Exercise objective ::
Pick out each line below containing "salt".

*** Exercise data Section Begins ***

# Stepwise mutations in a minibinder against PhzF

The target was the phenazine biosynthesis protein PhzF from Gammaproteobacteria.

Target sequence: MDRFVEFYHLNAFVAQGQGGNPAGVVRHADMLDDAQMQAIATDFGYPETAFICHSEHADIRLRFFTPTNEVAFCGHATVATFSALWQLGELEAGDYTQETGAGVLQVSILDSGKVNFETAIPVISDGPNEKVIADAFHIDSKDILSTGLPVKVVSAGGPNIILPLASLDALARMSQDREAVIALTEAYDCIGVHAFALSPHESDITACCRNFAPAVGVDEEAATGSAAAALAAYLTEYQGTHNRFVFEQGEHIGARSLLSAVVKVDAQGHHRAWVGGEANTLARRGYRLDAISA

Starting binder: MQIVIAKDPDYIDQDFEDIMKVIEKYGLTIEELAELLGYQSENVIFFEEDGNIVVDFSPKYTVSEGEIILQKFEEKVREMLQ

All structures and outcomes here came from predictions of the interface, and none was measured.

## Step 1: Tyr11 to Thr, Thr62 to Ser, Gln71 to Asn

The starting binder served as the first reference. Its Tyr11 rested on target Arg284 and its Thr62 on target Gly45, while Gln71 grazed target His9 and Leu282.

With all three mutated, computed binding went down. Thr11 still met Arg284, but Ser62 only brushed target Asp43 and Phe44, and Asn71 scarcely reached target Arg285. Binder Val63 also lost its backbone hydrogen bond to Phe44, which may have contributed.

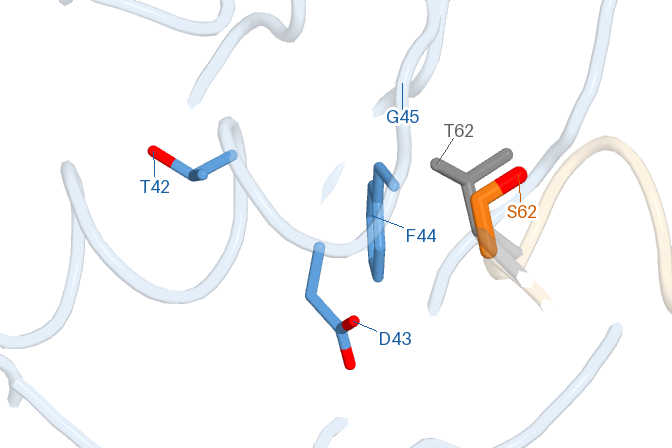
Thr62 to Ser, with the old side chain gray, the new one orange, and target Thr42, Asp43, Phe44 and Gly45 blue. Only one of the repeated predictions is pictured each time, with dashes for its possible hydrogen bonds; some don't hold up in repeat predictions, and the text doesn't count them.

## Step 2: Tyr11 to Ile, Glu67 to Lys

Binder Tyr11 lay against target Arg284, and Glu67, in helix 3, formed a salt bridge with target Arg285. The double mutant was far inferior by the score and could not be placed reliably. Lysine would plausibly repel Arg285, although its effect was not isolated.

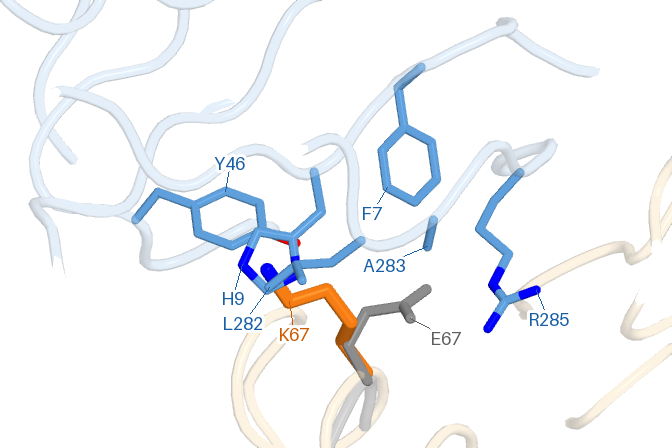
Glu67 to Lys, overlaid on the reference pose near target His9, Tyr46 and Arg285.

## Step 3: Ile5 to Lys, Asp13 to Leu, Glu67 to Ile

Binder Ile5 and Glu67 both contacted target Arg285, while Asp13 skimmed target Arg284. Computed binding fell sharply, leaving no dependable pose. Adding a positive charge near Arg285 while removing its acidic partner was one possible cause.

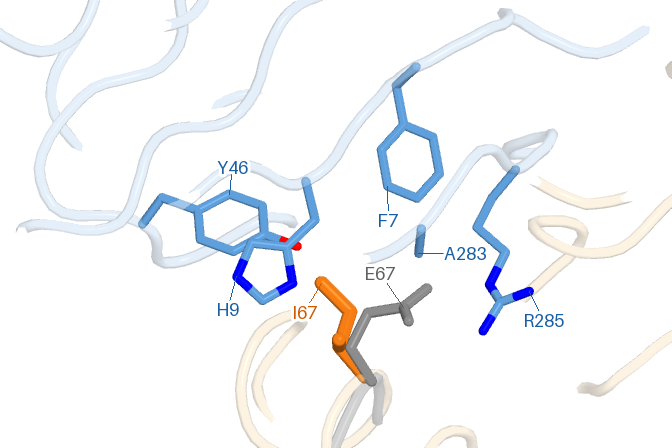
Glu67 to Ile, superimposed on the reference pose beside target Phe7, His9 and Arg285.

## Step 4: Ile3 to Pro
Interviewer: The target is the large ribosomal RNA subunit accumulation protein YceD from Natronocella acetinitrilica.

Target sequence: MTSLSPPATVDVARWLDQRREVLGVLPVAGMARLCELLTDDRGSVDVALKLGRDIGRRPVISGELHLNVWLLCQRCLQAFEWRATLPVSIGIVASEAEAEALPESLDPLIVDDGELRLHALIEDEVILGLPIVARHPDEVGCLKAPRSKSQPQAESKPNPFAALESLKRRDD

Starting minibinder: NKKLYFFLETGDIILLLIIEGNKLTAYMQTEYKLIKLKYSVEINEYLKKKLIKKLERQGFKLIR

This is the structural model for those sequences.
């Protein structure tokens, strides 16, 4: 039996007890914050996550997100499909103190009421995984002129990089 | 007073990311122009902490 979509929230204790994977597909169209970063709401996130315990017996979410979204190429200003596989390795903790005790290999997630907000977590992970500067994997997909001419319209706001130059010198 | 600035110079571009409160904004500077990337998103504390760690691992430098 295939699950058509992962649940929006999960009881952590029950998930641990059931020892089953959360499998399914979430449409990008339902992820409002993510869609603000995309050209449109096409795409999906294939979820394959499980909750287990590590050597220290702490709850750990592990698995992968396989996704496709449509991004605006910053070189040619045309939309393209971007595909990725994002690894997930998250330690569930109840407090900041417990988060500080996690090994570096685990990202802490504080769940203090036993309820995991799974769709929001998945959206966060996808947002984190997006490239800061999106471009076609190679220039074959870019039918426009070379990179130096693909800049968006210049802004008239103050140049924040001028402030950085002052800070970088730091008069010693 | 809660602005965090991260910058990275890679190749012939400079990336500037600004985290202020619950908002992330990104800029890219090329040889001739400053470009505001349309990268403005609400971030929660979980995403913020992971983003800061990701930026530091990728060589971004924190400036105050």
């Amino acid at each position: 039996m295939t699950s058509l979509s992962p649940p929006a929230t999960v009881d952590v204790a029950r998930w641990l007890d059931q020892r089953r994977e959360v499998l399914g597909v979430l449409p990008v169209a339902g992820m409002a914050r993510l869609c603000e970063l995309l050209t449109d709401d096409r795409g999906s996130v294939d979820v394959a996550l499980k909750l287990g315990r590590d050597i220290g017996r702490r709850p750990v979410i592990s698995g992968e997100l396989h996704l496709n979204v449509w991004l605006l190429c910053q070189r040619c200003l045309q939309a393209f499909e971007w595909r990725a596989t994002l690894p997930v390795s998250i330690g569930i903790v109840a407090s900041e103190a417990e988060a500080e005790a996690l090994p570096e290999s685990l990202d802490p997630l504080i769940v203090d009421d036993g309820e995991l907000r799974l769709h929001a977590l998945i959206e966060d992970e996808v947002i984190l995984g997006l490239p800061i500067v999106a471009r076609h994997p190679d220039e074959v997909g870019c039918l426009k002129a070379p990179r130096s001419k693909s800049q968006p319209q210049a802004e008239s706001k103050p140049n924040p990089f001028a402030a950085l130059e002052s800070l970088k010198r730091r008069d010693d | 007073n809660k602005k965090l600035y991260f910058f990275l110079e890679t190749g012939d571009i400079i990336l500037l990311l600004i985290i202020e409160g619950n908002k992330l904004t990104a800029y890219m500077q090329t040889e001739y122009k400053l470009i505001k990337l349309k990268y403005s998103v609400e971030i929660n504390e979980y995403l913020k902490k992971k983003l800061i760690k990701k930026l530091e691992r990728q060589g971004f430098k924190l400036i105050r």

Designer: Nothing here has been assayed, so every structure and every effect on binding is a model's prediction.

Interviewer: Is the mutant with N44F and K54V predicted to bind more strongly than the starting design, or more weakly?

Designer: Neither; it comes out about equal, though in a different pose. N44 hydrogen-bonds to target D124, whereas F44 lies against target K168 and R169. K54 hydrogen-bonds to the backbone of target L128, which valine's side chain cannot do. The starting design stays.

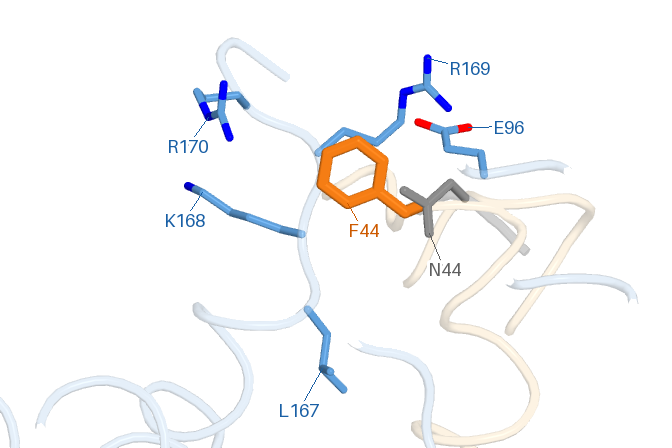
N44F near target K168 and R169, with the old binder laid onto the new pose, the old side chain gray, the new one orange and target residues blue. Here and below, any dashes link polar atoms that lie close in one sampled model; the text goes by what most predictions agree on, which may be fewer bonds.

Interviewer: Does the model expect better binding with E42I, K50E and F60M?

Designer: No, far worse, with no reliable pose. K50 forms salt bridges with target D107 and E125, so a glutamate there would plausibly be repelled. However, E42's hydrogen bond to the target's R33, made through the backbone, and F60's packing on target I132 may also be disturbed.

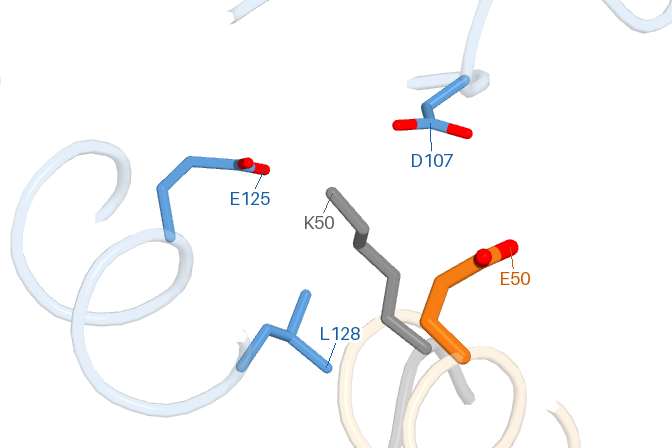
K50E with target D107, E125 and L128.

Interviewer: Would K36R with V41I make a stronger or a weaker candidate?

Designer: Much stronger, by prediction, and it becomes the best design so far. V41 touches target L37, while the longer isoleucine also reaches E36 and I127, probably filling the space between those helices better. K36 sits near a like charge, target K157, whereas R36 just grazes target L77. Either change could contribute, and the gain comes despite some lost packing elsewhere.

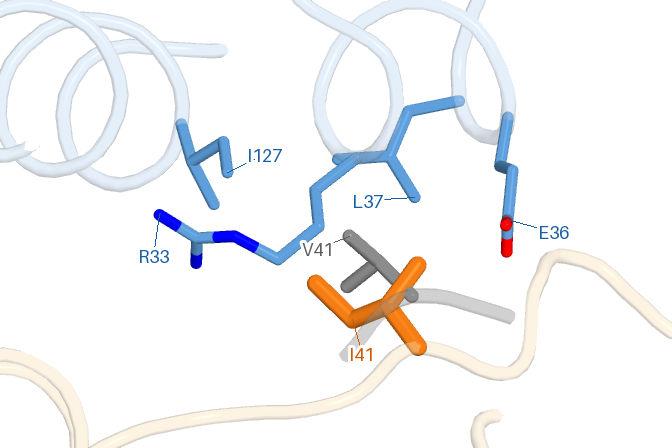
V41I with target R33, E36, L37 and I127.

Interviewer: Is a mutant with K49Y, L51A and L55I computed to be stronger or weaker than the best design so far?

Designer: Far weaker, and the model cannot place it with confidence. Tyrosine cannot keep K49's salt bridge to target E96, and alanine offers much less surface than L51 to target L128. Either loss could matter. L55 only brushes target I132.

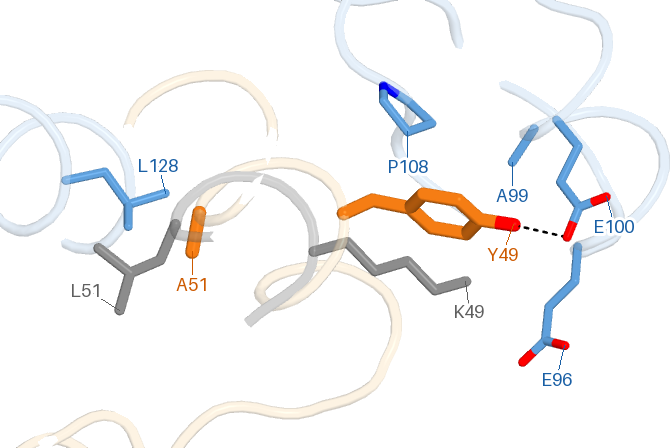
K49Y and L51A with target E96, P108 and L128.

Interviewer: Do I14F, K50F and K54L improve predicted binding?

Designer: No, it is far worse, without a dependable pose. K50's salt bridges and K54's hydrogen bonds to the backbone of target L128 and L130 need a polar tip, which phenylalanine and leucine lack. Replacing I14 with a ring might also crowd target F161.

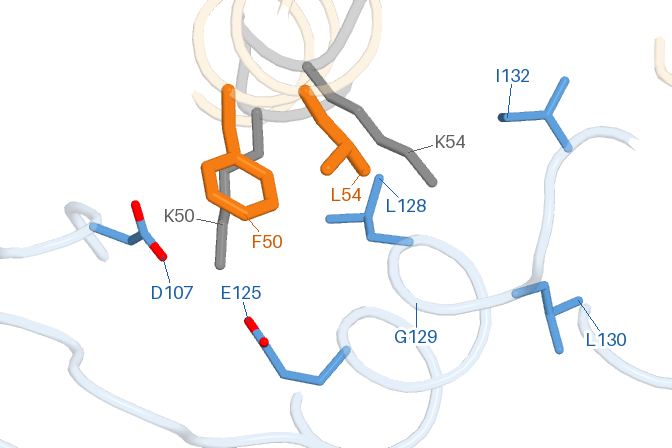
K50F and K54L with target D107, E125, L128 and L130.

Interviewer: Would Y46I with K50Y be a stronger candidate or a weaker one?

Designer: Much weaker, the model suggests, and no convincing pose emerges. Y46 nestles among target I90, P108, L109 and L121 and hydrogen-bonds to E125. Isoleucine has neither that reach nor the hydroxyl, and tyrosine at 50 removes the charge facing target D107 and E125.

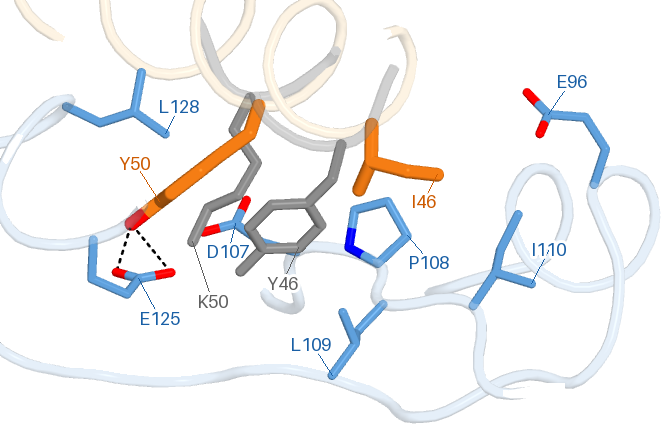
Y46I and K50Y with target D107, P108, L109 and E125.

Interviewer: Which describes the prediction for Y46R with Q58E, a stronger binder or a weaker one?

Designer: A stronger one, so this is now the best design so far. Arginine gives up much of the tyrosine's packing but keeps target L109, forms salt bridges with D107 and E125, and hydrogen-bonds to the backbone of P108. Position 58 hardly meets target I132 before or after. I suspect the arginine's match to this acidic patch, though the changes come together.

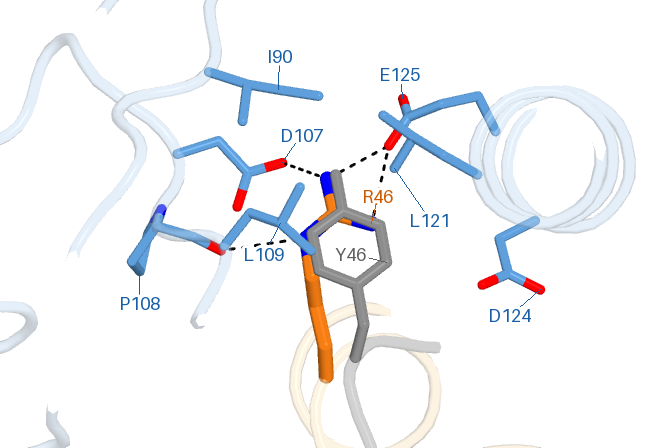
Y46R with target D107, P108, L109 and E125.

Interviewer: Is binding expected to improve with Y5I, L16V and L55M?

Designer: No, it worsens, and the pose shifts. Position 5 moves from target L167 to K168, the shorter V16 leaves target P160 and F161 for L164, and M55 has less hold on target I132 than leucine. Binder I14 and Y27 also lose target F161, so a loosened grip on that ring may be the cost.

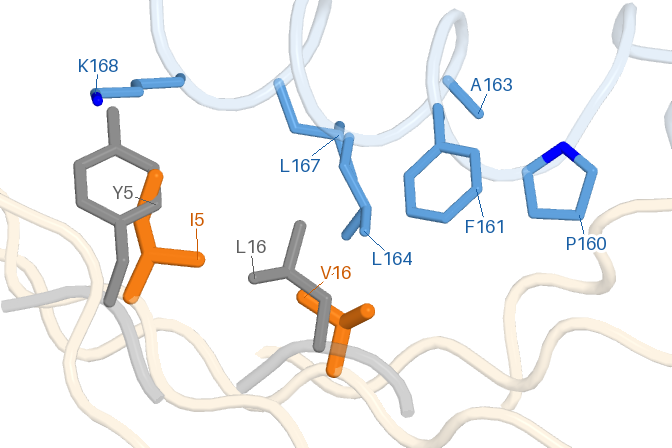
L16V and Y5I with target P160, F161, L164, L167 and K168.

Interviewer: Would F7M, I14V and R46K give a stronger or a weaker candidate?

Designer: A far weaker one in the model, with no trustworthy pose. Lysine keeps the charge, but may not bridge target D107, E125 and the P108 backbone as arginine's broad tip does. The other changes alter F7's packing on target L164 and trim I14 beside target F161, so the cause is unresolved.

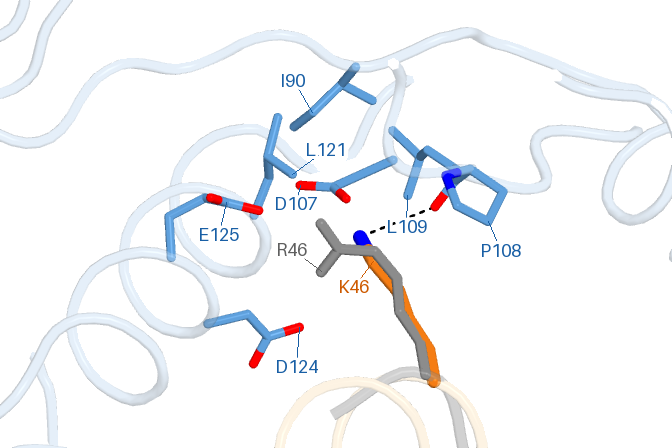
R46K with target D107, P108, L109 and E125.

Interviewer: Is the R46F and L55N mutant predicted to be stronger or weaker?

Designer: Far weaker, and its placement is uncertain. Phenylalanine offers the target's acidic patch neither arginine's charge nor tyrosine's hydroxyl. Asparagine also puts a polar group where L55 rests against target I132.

*** Exercise data Section Ends ***

Completed task ::
Binder Tyr11 lay against target Arg284, and Glu67, in helix 3, formed a salt bridge with target Arg285. The double mutant was far inferior by the score and could not be placed reliably. Lysine would plausibly repel Arg285, although its effect was not isolated.
Designer: No, far worse, with no reliable pose. K50 forms salt bridges with target D107 and E125, so a glutamate there would plausibly be repelled. However, E42's hydrogen bond to the target's R33, made through the backbone, and F60's packing on target I132 may also be disturbed.
Designer: Far weaker, and the model cannot place it with confidence. Tyrosine cannot keep K49's salt bridge to target E96, and alanine offers much less surface than L51 to target L128. Either loss could matter. L55 only brushes target I132.
Designer: No, it is far worse, without a dependable pose. K50's salt bridges and K54's hydrogen bonds to the backbone of target L128 and L130 need a polar tip, which phenylalanine and leucine lack. Replacing I14 with a ring might also crowd target F161.
Designer: A stronger one, so this is now the best design so far. Arginine gives up much of the tyrosine's packing but keeps target L109, forms salt bridges with D107 and E125, and hydrogen-bonds to the backbone of P108. Position 58 hardly meets target I132 before or after. I suspect the arginine's match to this acidic patch, though the changes come together.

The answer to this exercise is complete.